Siete de cada diez adictos no sabrán lo que es tener un hijo ni sabrán de utopías y de caricias. El Chipi puede ser uno de esos siete. Y él lo intuye. Por eso vuelve una y otra vez más sobre ese veneno maldito que le intoxica la sangre y le destruye las palabras y el pensamiento. Siempre regresa y esas ínfimas partículas le deshacen los pulmones hasta transformarlos en náuseas que buscan el afuera.
Son los excluidos de los excluidos. Las últimas piezas de un sistema se van derrumbando en un proceso de enorme violencia. Los 90 democratizaron en vastos sectores infinitas indignidades. Y se impuso un estado social en el que con extrema perversidad se asoció el círculo represivo y el disciplinamiento social. Se llenaron los barrios más pobres de esa droga barata y cruenta que fulmina a los pibes impiadosamente. Y la ecuación es perfecta: encerrarlos o matarlos. Con la bala o con la droga.
La socióloga Alcira Daroqui escribió que “se expanden el tráfico y el consumo de drogas en los sectores más pobres, lo que también puede ser entendido o al menos debería ser analizado como otra estrategia de gobernabilidad en clave de neutralización e incapacitación de esos sectores”.

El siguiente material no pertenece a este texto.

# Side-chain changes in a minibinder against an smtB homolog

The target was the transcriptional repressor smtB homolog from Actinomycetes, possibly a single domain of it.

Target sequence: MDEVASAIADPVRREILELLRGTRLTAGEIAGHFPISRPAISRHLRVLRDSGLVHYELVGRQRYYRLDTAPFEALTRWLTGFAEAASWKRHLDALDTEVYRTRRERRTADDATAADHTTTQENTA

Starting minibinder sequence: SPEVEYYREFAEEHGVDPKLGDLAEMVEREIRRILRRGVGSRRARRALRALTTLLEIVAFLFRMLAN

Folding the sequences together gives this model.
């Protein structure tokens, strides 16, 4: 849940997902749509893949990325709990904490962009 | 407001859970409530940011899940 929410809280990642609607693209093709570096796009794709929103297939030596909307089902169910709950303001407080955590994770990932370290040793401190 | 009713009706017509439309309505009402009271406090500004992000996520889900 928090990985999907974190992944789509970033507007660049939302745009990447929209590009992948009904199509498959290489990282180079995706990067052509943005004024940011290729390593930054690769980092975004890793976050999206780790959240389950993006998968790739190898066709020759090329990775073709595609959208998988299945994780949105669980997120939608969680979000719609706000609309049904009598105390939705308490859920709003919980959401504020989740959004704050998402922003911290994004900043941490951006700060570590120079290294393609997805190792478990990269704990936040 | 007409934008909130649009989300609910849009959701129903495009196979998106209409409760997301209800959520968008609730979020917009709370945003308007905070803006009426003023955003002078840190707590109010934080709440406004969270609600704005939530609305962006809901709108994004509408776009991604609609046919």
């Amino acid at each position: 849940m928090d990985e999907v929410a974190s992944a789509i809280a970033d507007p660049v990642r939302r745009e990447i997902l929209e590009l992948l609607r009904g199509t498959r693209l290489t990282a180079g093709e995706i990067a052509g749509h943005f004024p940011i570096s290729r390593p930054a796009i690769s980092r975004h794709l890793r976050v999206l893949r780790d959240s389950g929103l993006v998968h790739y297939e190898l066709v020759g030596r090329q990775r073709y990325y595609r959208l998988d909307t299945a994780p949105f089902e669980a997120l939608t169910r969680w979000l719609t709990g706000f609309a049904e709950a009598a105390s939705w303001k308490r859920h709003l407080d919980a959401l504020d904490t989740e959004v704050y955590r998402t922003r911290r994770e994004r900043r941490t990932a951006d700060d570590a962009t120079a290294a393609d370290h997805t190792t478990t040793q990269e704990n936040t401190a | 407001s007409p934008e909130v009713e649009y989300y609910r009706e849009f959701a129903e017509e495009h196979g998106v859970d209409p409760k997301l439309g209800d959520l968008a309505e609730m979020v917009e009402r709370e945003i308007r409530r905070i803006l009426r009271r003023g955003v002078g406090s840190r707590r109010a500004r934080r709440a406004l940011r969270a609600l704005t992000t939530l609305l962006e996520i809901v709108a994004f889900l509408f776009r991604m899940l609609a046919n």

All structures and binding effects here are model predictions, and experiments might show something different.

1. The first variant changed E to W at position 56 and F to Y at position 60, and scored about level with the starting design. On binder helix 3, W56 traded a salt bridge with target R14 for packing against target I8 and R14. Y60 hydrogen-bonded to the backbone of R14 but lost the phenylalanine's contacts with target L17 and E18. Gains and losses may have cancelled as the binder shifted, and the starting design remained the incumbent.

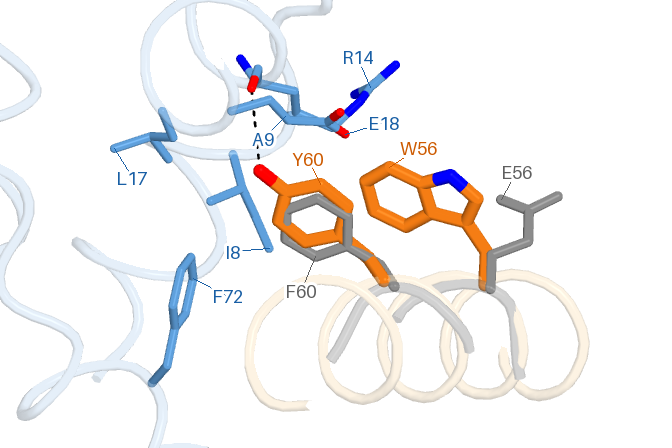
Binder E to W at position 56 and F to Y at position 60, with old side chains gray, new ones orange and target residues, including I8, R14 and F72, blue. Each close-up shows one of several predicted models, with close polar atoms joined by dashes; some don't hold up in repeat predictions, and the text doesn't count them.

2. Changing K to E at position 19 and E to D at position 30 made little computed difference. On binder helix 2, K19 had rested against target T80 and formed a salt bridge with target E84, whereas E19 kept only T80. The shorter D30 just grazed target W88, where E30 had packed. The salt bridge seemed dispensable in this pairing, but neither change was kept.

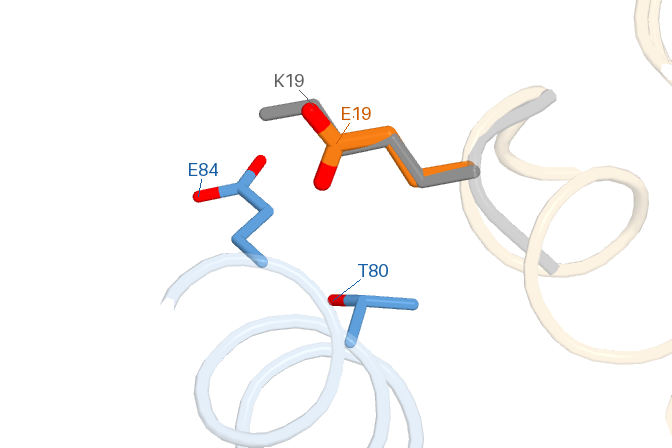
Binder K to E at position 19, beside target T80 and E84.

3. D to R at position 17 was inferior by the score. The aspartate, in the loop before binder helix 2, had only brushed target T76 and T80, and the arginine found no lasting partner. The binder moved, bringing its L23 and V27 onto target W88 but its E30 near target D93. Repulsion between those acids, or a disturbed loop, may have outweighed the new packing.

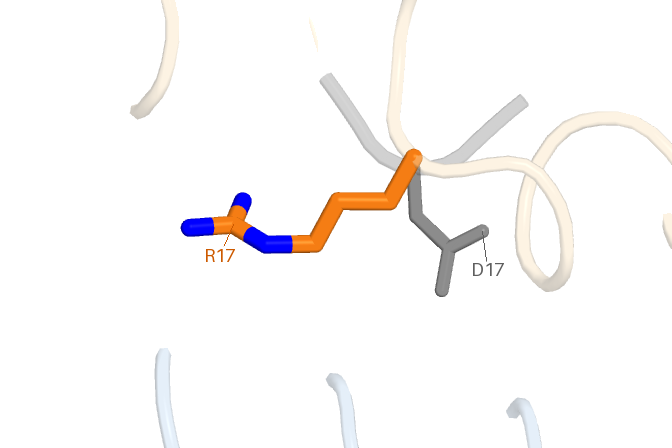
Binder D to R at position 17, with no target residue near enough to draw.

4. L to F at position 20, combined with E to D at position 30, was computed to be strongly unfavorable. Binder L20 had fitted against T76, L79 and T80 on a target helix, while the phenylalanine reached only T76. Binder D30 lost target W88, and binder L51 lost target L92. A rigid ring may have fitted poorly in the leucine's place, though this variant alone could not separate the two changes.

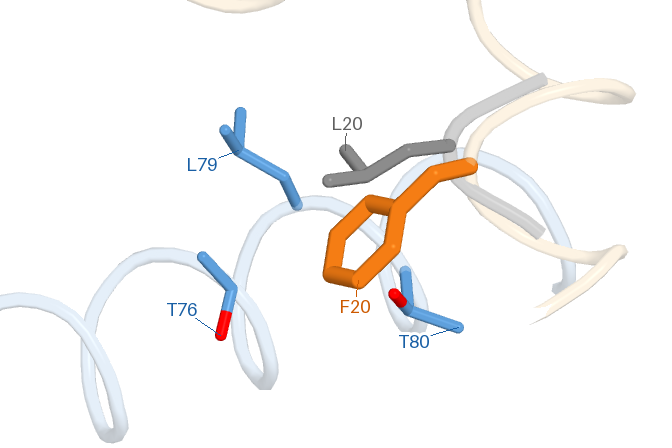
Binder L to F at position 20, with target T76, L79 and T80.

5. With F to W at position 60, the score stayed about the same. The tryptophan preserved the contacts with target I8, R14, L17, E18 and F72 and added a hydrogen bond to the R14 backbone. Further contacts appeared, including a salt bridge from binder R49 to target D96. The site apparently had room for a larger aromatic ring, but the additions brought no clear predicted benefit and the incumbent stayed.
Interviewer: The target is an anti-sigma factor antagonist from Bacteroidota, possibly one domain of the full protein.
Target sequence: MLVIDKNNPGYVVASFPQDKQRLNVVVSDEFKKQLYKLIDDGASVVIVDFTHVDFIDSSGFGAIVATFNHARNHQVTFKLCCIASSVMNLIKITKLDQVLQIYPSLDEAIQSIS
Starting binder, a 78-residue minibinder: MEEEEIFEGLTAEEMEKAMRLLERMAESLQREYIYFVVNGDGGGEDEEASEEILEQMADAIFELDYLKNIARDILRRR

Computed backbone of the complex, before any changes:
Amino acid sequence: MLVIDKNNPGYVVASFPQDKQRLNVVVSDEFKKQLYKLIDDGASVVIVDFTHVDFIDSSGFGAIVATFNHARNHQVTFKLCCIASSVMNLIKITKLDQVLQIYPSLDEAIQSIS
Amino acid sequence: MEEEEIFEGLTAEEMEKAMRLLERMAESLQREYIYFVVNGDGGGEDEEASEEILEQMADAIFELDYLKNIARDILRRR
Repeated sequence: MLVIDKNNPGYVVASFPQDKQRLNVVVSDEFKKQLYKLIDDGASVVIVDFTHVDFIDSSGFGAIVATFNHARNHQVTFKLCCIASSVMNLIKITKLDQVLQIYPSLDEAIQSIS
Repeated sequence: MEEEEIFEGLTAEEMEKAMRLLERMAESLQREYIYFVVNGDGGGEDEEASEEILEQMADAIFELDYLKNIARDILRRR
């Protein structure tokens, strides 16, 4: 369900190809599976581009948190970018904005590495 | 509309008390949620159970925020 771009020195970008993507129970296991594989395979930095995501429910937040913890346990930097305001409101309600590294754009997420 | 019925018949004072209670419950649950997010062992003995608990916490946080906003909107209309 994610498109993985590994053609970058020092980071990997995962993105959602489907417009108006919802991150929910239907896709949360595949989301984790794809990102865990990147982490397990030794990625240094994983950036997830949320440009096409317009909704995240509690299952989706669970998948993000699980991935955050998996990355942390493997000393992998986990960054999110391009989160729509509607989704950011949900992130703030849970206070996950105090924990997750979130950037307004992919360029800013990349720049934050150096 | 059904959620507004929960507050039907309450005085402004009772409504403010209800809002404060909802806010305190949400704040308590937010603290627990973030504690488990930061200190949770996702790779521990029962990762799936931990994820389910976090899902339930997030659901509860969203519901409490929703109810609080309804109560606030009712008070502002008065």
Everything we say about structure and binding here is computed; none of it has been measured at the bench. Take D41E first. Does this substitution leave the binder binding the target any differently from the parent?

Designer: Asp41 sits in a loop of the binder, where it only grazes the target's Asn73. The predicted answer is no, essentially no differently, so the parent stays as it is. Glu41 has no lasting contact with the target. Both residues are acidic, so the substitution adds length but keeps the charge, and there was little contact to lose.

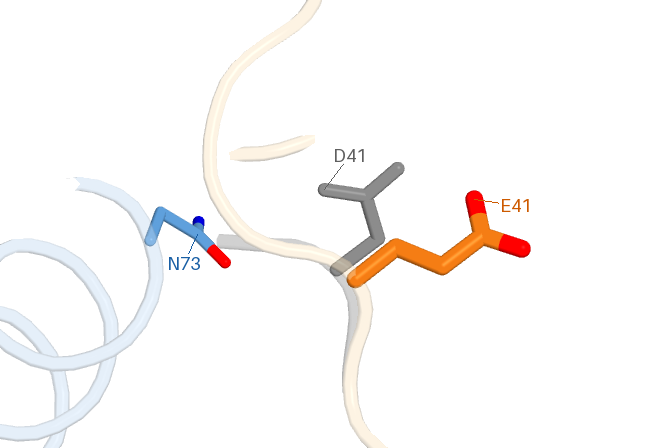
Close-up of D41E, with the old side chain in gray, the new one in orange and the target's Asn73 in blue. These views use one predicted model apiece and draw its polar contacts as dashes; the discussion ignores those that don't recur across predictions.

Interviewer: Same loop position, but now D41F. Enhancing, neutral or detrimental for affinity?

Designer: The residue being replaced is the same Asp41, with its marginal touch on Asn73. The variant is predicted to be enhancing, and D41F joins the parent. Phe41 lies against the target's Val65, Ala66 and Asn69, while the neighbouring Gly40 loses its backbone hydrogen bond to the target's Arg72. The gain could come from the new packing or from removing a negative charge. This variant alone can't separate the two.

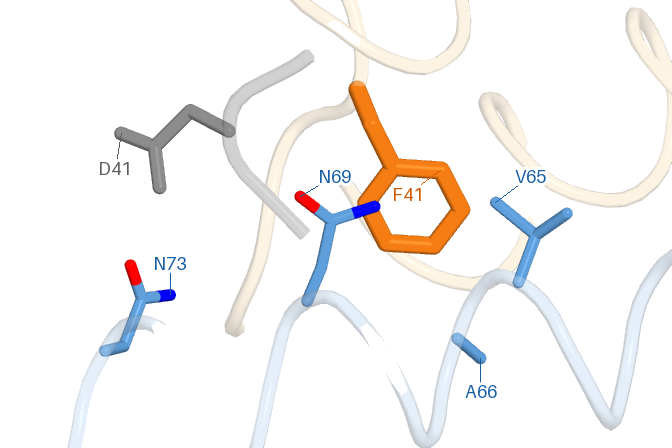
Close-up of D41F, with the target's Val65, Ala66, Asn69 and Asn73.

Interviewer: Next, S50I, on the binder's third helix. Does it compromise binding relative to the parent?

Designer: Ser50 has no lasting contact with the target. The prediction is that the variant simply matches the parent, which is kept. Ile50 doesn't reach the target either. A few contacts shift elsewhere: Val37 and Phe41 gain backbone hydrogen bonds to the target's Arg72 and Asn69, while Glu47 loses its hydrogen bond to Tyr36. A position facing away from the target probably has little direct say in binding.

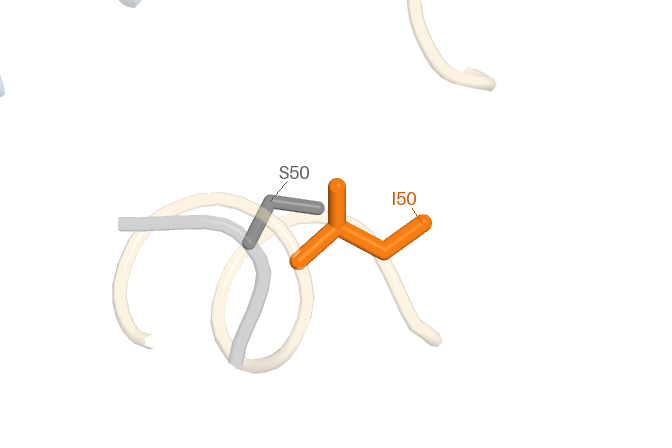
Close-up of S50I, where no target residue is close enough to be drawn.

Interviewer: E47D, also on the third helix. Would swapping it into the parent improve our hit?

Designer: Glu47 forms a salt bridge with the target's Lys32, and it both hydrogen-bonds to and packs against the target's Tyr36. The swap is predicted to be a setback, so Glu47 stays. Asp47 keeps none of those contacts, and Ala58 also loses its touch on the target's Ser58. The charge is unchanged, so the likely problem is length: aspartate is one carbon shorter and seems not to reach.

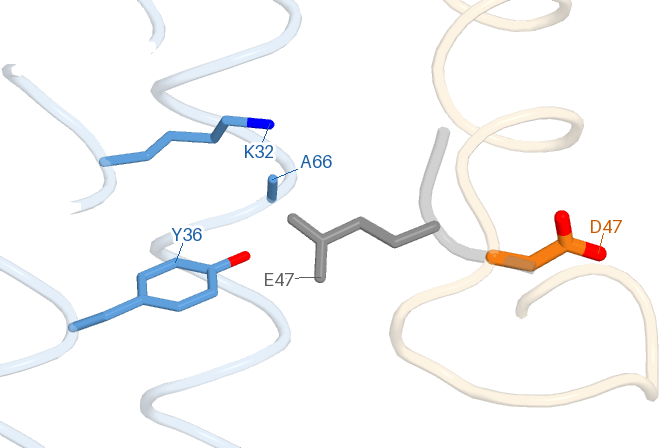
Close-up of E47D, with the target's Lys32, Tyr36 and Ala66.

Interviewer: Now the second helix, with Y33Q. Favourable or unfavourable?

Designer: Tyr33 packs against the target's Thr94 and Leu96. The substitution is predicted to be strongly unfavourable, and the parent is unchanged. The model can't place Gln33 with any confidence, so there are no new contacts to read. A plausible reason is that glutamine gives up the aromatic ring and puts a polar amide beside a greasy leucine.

Siete de cada diez. Setenta de cada cien. Setencientos de cada mil. Se van cayendo por los acantilados de la vida como las piezas de un dominó malvado parido bajo los efectos de la inequidad. Son los residuos. Los sobrantes. Los sin retorno. Son la resaca del sistema que es necesario desactivar sin miramientos. Y la disyuntiva es tajante: disciplinarse o morir.